### WHAT IS NEEDED
Report all lines of the data below that hold the word "model".
DATA IN THIS EXERCISE Start Marker
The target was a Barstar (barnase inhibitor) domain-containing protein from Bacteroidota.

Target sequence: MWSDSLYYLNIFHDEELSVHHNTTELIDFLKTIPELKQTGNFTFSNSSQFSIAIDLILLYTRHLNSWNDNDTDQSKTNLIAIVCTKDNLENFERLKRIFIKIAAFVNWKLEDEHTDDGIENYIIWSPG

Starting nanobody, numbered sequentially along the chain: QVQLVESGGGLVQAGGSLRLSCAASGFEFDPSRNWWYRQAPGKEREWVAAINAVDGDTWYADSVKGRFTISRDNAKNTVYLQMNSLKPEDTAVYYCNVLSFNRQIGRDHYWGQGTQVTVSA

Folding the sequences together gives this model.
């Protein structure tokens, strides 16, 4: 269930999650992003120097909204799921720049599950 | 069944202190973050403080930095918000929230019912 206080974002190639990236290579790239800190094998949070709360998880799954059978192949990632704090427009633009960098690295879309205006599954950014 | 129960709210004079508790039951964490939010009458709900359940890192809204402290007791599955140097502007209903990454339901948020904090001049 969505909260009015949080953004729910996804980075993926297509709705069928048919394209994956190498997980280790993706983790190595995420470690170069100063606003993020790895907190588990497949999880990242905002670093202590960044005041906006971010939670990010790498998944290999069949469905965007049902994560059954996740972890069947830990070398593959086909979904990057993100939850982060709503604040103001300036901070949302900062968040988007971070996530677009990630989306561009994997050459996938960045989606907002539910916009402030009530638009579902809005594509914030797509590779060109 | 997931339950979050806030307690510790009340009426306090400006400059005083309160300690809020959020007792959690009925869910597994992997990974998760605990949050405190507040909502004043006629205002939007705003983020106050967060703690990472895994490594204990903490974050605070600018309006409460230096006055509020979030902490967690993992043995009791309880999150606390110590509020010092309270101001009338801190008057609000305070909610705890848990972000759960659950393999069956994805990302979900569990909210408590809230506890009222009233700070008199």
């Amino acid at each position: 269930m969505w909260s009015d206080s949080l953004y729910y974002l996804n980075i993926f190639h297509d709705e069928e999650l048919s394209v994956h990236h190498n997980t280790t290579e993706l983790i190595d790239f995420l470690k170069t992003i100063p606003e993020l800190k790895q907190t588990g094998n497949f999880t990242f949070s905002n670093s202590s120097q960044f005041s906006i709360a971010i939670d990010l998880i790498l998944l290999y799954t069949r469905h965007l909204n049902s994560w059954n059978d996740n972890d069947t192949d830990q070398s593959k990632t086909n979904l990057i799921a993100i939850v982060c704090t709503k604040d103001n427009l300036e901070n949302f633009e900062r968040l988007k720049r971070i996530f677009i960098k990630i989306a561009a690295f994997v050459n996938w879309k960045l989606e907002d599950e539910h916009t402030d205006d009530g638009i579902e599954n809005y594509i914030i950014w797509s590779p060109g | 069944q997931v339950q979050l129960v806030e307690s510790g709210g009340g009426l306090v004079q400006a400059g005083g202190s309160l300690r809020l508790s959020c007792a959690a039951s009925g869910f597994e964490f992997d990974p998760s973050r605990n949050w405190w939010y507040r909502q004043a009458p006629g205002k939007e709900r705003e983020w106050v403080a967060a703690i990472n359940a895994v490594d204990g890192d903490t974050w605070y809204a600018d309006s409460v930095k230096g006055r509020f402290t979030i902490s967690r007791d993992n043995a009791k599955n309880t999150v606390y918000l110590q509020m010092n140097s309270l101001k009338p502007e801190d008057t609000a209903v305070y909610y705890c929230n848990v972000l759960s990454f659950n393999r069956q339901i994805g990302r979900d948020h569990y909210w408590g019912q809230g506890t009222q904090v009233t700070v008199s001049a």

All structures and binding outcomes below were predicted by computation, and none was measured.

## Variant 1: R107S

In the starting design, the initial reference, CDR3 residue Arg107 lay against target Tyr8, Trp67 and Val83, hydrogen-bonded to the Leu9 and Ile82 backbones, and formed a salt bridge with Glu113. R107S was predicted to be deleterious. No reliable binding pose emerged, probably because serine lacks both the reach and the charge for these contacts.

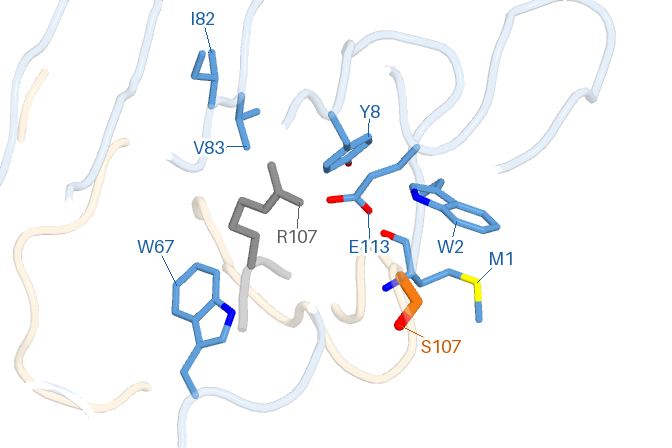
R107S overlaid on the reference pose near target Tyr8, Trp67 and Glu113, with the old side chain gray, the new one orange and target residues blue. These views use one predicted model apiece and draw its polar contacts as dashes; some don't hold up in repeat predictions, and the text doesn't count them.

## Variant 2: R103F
DATA IN THIS EXERCISE End Marker
### SOLUTION FOR THIS TASK
Folding the sequences together gives this model.
R107S overlaid on the reference pose near target Tyr8, Trp67 and Glu113, with the old side chain gray, the new one orange and target residues blue. These views use one predicted model apiece and draw its polar contacts as dashes; some don't hold up in repeat predictions, and the text doesn't count them.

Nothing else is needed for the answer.